As the COVID-19 pandemic unfurled, funeral parlours were an industry tipped to do well. But with New Zealand and Australia having only 118 deaths, demand hasn’t exploded.

This morning Propel Funeral Partners (ASX:PFP), one of only two ASX stocks in the funeral parlour business — the other being large cap Invocare (ASX:IVC), released an update.

The company revealed funeral volumes in the last 12 months were only up 1 per cent and admitted the pandemic could even be bad for its business in the coming months.

Propel concedes increased social distancing and hygiene practices would inevitably continue to prevent funerals that would have otherwise occurred.

“Social distancing measures and an increased focus on personal hygiene may result in a relatively mild flu season in 2020 and a deferral of death volumes into future periods,” the company said.

Propel also noted that restrictions on funeral attendance limited the company’s ability to operate its full range of services.
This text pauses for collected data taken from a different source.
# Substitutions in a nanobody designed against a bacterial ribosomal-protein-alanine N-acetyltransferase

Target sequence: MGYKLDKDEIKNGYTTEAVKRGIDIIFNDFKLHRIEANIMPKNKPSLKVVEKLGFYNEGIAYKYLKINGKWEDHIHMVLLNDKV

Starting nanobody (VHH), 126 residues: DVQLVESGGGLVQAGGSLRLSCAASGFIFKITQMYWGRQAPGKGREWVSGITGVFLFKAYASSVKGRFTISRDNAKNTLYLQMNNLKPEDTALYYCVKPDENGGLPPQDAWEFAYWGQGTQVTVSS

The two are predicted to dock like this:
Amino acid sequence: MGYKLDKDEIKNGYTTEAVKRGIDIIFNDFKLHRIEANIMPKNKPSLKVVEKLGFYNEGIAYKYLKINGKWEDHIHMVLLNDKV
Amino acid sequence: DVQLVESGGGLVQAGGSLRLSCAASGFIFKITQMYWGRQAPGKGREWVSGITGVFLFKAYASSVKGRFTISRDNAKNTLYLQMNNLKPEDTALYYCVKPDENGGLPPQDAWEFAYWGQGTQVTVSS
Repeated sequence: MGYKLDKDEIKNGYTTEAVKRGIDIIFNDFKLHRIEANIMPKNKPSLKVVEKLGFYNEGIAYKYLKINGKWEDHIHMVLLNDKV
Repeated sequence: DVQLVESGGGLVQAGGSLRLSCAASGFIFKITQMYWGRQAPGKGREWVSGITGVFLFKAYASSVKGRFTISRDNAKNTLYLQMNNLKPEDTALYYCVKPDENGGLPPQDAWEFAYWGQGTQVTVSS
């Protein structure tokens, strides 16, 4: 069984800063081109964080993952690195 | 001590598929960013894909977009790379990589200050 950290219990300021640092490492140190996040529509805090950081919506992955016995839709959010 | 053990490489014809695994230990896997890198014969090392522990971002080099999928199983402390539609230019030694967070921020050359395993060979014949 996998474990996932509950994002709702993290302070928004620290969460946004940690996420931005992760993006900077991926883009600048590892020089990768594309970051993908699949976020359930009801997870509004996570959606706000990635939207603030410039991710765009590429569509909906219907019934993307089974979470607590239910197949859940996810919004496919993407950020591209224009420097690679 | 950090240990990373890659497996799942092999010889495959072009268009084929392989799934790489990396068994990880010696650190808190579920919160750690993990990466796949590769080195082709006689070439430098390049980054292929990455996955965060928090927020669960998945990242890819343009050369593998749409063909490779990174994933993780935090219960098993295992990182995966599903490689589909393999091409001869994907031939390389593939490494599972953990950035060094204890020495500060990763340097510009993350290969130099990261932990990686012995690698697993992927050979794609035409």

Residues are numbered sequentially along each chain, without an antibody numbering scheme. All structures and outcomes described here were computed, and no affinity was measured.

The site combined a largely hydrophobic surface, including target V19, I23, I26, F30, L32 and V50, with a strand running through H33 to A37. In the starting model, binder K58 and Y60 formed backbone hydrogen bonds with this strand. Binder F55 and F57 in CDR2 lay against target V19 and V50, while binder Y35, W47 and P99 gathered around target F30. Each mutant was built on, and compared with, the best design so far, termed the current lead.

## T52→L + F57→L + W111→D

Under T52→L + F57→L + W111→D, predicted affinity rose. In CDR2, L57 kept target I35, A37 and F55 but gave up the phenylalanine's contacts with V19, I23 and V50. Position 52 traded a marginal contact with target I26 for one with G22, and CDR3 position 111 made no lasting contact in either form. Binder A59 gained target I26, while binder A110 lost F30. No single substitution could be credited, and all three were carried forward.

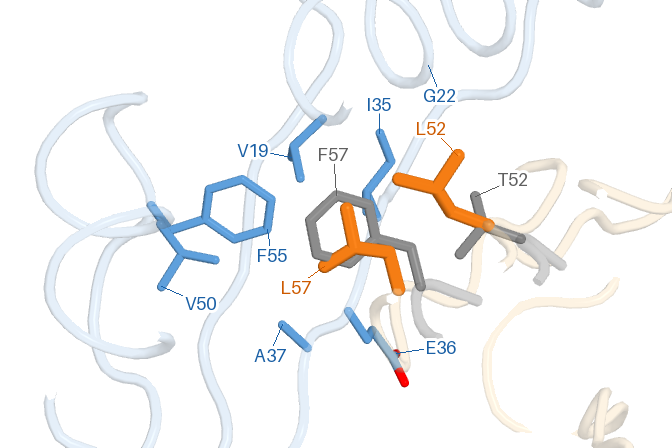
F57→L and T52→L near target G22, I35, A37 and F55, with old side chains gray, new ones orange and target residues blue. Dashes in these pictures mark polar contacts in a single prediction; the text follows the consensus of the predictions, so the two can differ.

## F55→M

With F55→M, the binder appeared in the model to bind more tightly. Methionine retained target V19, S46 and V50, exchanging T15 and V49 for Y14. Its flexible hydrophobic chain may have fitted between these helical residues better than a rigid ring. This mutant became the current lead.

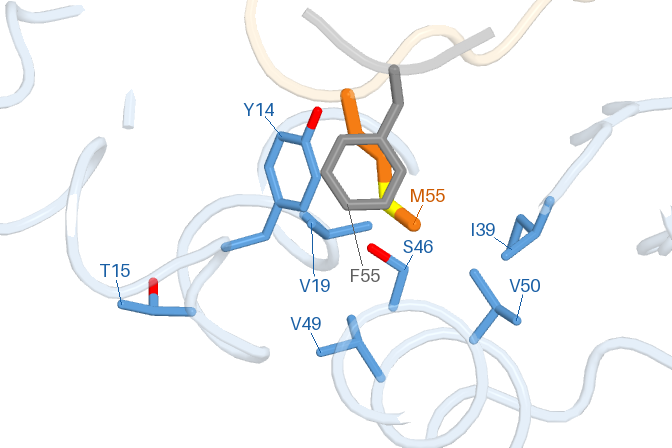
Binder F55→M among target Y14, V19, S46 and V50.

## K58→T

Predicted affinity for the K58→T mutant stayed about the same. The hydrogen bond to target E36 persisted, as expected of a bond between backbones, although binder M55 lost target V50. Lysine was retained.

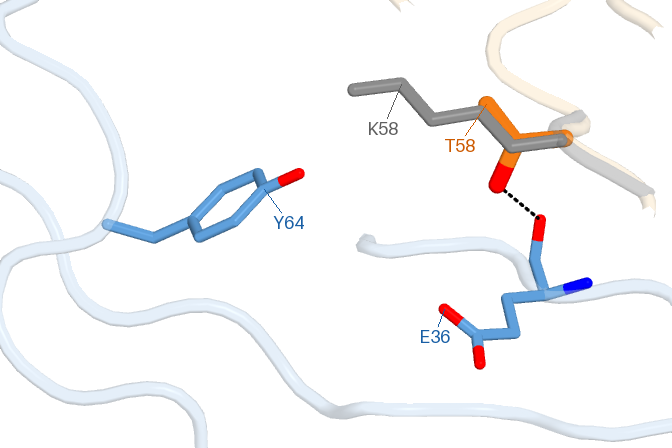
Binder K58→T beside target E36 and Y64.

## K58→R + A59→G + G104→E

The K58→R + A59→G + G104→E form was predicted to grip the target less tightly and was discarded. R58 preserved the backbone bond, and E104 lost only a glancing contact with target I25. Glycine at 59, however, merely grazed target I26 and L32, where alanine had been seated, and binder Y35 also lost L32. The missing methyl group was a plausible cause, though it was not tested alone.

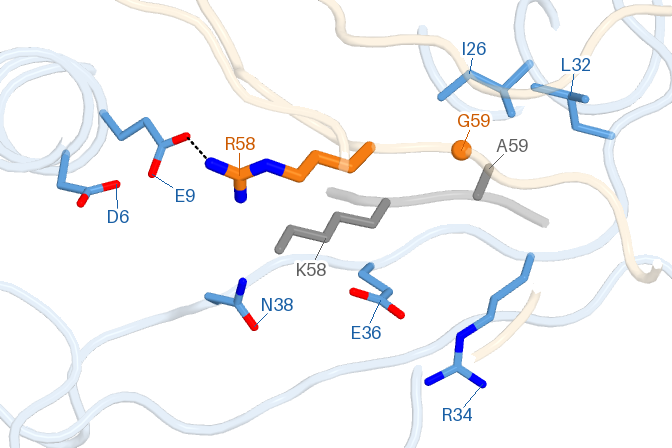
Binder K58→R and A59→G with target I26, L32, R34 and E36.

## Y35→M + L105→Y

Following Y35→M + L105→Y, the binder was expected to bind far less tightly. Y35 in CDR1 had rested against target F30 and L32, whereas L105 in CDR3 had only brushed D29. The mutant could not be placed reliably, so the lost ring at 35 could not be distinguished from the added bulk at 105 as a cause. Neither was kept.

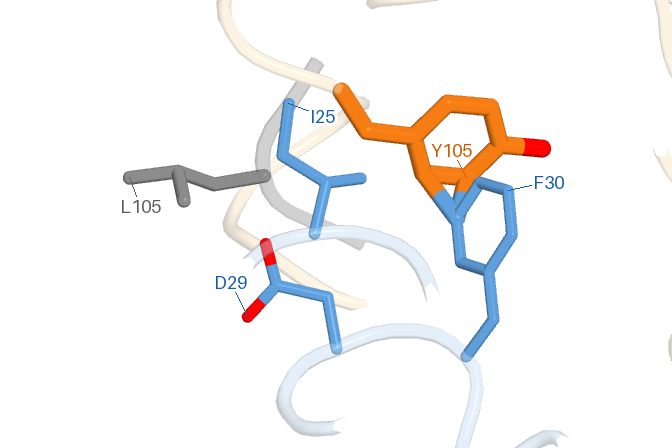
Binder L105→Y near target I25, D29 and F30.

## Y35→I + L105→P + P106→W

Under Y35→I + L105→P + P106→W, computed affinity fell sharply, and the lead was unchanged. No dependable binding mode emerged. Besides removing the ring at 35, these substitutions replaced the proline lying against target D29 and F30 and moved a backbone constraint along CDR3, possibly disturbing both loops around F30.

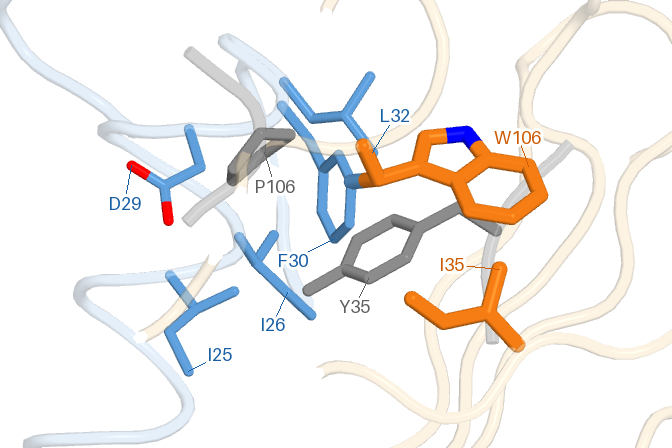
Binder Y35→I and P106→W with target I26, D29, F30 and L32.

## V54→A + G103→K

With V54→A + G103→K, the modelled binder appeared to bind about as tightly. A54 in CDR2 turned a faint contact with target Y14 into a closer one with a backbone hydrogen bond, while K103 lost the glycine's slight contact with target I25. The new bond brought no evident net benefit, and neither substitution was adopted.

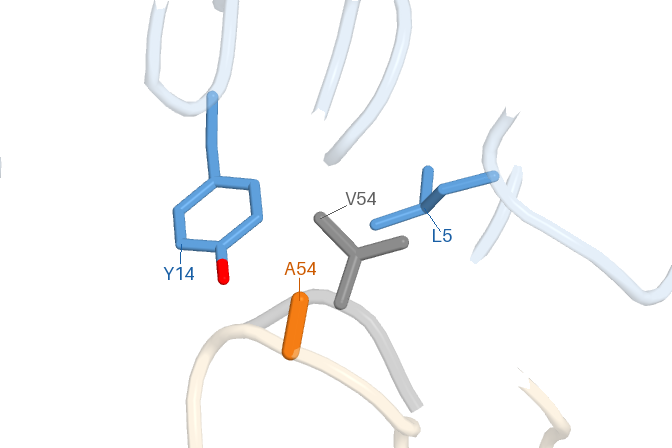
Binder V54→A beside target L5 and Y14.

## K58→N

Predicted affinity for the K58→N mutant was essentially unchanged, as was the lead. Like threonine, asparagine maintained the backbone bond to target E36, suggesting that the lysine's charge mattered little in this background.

Its average revenue per funeral in April 2020 actually dropped 10 per cent compared to April 2019.

 

The longer term still looks good

However, it was not all bad news (at least for a funeral company). Propel did see a lift in revenue over the last three quarters of 22 per cent to $85m.

The company also expects the number of deaths and consequently business to increase in the longer term “due to growing and ageing populations” in Australia and New Zealand.

Today shares rose a modest 9 per cent, but still remain off highs reached before the pandemic broke out.